El escritor, para llevar a cabo sus obras, echa mano de todo un universo creativo lleno de posibilidades: no solo es amplio el mundo de la ficción; también está el mundo de los hechos reales, tan apasionante y misterioso como el primero, si cabe. Se trata de un ser curioso hasta la saciedad, que se muere de ganas de excavar en los recovecos de la historia que facilita el noticiero, de empaparse de los detalles y satisfacer con ello las ansias de sus lectores. El true crime es un género muy aplaudido, cuyo nacimiento se atribuye a la ardua tarea de investigación que durante años tuvo ocupado a Truman Capote, allá por la década de los sesenta, con el crimen de los Clutter.
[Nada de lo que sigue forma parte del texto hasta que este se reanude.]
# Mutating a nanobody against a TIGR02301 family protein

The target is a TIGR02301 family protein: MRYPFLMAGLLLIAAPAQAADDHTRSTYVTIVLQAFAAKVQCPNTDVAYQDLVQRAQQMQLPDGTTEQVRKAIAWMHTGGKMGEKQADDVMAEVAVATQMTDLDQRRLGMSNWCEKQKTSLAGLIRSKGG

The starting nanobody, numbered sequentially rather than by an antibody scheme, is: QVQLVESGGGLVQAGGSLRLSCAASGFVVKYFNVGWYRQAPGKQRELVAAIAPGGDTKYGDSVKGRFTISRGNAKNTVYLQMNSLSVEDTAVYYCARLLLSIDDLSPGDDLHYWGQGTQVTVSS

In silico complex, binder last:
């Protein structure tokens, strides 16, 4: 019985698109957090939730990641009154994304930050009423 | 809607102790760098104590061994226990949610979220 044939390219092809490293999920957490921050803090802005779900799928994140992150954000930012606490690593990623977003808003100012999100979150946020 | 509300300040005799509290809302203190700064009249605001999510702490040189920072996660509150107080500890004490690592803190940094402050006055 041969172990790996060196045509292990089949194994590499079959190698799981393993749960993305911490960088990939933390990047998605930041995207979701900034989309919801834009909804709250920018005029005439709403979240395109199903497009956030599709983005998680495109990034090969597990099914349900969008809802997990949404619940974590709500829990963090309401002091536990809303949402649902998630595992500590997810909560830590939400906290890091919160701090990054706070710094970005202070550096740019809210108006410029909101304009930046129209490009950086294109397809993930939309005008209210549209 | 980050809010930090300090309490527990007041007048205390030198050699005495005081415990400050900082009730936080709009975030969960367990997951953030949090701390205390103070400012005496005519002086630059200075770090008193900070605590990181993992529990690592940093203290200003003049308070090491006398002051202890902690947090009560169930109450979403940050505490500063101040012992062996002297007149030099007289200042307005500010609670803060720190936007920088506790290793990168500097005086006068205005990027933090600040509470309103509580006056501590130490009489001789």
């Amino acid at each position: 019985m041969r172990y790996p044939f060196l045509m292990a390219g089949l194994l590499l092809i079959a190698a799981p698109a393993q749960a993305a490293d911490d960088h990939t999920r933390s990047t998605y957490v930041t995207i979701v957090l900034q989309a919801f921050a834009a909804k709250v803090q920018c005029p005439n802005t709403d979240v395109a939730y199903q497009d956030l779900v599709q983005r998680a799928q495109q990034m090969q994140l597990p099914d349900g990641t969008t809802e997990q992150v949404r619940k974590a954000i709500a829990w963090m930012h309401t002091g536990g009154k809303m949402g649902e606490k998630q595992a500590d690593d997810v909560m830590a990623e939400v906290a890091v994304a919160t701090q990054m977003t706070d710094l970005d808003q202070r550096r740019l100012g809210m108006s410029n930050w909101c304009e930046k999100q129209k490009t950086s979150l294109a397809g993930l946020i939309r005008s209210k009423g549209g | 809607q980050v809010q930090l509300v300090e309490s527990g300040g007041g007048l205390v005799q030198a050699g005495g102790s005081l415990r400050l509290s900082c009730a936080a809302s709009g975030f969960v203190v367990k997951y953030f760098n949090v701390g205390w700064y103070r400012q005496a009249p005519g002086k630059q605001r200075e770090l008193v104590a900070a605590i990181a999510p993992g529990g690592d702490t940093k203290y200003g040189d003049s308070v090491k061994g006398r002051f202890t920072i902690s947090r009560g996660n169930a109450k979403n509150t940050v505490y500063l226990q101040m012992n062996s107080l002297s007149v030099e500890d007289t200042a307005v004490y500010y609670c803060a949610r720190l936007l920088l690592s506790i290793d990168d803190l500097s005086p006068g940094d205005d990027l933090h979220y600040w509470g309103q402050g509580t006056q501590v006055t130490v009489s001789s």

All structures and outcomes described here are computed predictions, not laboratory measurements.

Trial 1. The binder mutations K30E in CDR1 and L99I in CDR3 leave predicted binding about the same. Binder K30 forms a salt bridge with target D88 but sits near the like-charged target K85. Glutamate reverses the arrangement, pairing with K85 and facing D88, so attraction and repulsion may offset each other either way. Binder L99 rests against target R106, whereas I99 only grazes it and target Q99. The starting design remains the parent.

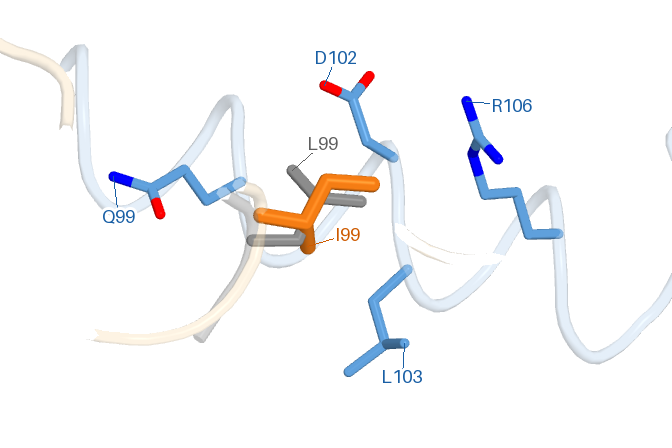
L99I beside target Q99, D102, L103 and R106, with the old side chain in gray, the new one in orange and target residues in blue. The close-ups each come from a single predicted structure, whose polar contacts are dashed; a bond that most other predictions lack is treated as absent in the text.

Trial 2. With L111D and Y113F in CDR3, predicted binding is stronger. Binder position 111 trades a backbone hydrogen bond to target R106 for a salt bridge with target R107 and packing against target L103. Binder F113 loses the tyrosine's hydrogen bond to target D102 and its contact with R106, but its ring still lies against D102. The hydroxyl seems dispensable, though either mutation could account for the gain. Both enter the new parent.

Un trabajo concienzudo en el que se aplicó en cuerpo y alma, y del que nació A sangre fría. No obstante, se conocen casos documentados anteriores a este, aunque ninguno ha gozado de tanta popularidad.
El adversario
Un caso escalofriante, digno de mención, tiene lugar en Prévessin, una localidad francesa muy cercana a Suiza. Jean-Claude Romand es un médico de prestigio que trabaja en Ginebra, nada menos que para la Organización Mundial de la Salud: hijo ejemplar, esposo modelo y padre abnegado de dos churumbeles.
Profesional y humano al mismo tiempo, no le tiembla el pulso para valerse de su posición privilegiada y sortear los rigurosos controles médicos si con un fármaco experimental en proceso de desarrollo puede salvar la vida de quien ve los días en el calendario como su propia fecha de caducidad; o al menos intentarlo.
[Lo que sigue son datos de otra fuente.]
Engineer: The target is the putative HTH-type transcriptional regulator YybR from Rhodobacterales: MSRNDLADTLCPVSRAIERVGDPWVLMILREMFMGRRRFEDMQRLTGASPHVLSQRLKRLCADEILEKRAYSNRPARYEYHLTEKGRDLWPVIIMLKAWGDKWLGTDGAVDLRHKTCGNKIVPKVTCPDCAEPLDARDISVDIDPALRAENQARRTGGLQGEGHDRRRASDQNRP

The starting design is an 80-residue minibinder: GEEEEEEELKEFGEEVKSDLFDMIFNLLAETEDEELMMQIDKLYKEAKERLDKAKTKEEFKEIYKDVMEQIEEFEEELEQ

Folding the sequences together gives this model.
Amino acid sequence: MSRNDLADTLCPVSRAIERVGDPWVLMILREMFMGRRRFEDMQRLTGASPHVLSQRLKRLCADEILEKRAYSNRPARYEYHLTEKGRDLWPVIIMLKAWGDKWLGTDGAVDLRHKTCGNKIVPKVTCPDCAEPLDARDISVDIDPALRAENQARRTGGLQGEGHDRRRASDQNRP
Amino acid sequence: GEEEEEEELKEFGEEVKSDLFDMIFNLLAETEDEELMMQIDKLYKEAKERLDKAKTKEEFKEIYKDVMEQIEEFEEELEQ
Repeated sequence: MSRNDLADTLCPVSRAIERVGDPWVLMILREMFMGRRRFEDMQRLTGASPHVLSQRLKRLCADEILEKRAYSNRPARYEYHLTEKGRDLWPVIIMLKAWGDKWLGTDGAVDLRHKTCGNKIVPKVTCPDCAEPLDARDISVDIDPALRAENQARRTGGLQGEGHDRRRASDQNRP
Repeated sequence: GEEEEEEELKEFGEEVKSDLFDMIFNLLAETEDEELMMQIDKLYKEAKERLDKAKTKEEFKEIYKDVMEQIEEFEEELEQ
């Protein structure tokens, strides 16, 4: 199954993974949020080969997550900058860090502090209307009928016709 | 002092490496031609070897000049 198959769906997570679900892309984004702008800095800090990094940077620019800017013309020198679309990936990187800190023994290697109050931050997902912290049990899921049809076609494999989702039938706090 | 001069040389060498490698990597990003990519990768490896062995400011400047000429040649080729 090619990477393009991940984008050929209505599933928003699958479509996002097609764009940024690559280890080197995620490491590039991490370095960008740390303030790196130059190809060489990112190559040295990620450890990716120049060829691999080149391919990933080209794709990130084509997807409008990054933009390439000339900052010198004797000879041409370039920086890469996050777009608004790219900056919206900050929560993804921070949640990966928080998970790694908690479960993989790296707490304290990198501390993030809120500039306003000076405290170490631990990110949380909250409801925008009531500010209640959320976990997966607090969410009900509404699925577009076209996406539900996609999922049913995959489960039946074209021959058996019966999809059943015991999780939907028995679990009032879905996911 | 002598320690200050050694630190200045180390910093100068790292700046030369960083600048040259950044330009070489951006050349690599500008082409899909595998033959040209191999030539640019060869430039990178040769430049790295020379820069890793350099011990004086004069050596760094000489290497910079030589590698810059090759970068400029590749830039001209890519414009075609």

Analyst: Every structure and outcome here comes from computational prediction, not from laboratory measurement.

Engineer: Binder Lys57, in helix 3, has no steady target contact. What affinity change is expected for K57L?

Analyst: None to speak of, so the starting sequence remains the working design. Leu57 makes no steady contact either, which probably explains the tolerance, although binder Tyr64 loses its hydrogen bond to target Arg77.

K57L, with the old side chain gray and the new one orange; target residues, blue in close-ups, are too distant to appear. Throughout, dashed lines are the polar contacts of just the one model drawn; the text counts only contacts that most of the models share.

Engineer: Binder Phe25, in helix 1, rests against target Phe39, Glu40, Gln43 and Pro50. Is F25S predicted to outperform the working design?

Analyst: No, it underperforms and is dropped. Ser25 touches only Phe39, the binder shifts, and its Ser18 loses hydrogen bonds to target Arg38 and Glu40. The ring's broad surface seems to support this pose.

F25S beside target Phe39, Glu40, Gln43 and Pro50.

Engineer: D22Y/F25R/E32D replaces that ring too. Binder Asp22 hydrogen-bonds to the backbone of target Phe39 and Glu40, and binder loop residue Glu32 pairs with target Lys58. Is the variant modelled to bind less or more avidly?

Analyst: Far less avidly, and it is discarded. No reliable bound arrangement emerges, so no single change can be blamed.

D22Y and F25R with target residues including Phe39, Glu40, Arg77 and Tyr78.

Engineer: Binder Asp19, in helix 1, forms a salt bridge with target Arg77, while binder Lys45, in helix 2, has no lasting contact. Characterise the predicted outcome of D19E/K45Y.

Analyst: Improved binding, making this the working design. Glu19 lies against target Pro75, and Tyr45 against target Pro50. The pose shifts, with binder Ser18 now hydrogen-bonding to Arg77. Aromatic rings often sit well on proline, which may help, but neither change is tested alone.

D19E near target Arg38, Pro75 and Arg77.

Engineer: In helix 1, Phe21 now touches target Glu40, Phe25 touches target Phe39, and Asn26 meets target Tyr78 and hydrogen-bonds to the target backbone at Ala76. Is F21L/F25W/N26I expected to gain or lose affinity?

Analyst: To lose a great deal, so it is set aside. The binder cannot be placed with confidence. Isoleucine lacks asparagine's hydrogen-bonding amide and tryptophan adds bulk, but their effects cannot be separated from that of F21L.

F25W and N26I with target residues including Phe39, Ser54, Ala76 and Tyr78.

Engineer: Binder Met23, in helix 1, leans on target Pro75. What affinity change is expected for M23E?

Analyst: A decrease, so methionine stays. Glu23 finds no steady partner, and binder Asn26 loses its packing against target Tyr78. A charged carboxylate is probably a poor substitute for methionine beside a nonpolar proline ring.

Hombre serio y respetado que ha conseguido el afecto y la admiración de vecinos y allegados, quienes no dudan en depositar los ahorros de toda una vida en sus manos, sabedores de que los invertirá con éxito. De gustos sencillos, disfruta de su poco tiempo libre junto a su familia, además de con su amante, como cualquiera venido a más que se precie.
Una simplona mañana de enero, allá por 1993, nada hacía sospechar lo que vete tú a saber el tiempo que llevaba barruntando el individuo. Cogió el rodillo de la cocina y lo blandió con osadía sobre la cabeza de la hasta entonces amada esposa. Luego fue el turno de los chiquillos, pero esta vez utilizó la escopeta de caza.
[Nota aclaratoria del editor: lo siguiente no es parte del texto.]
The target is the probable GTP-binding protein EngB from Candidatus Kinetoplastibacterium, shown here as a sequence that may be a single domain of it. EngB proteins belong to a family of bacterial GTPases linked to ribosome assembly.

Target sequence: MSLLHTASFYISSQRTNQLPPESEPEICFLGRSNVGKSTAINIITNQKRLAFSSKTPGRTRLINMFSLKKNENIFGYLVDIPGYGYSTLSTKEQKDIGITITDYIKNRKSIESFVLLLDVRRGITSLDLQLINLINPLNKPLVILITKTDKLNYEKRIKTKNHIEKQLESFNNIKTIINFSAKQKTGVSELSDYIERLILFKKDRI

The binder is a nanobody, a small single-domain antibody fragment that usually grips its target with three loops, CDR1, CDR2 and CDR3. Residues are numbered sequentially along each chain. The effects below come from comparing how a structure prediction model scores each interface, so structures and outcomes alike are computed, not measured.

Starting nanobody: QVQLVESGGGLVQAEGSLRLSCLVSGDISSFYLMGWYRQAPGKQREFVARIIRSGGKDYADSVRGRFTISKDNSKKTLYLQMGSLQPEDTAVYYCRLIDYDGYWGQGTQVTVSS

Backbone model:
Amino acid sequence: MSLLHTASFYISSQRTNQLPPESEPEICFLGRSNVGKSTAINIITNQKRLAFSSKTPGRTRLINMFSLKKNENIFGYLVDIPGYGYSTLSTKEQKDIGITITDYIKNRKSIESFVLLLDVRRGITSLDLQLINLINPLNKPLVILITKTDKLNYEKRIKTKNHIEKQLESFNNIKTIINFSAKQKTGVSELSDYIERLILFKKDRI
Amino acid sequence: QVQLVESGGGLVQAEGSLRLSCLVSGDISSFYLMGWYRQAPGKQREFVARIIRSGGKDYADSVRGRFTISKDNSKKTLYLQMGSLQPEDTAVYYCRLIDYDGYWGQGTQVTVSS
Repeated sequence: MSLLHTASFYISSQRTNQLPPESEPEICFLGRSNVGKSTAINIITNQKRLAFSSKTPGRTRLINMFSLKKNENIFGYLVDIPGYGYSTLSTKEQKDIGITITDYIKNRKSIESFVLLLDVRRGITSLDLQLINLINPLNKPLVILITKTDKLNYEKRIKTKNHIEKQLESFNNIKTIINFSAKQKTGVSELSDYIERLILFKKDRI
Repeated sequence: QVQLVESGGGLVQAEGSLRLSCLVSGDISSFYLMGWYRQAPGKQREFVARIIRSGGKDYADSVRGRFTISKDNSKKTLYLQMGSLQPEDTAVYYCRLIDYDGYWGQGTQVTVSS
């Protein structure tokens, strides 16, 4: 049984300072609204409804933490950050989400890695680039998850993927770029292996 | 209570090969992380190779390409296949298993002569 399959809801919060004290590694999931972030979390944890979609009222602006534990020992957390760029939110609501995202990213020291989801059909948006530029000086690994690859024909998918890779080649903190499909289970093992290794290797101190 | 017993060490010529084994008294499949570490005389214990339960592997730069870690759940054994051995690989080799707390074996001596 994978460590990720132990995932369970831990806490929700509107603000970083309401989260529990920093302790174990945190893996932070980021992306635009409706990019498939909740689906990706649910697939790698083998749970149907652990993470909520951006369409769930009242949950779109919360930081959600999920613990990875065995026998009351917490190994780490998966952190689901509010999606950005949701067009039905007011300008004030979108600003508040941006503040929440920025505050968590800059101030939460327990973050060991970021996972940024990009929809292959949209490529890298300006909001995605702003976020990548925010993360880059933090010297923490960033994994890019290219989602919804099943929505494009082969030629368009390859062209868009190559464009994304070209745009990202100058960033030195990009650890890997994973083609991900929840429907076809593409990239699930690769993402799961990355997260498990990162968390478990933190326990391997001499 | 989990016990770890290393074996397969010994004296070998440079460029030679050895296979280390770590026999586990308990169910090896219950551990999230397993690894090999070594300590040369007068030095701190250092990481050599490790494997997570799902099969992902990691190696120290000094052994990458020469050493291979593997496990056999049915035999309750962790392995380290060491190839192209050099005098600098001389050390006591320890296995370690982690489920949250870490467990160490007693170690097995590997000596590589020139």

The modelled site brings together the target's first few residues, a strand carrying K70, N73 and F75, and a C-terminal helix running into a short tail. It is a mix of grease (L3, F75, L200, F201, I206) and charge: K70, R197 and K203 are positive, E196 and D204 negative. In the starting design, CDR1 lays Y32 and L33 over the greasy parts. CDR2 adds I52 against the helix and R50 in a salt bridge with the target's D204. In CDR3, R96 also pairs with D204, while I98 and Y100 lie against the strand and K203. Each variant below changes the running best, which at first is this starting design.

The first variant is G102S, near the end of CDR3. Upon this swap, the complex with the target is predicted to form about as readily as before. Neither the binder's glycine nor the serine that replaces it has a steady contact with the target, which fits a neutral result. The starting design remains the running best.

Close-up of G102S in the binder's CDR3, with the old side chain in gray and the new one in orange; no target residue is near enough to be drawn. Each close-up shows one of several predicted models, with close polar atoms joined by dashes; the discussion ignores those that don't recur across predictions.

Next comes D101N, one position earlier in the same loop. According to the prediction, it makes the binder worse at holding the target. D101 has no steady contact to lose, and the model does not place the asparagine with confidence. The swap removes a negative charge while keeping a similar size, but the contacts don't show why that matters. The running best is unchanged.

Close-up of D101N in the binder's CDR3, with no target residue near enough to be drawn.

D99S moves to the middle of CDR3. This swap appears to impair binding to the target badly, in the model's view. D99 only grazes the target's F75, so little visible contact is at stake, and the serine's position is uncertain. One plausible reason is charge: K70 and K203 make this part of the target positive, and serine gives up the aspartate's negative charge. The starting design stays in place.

Limpió la casa, salió a estirar un rato las piernas y más tarde condujo hasta la casa de sus padres para comer con ellos. Se desconoce si el menú era de su agrado, el caso es que, a continuación, acabó no solo con ambos progenitores, sino también con el perro.
Quiso terminar la jornada con un dulce encuentro con la amante, a la que le esperaba el mismo destino; no obstante, algo se le removió por dentro y la dejó indemne para poderlo contar. Sin mucho más que hacer, regresó a su hogar para ingerir un cóctel de barbitúricos y prender fuego a lo que quedaba.
Había sido lo que se dice un día completo.
Los bomberos llegaron a tiempo de encontrarlo inconsciente entre las llamas.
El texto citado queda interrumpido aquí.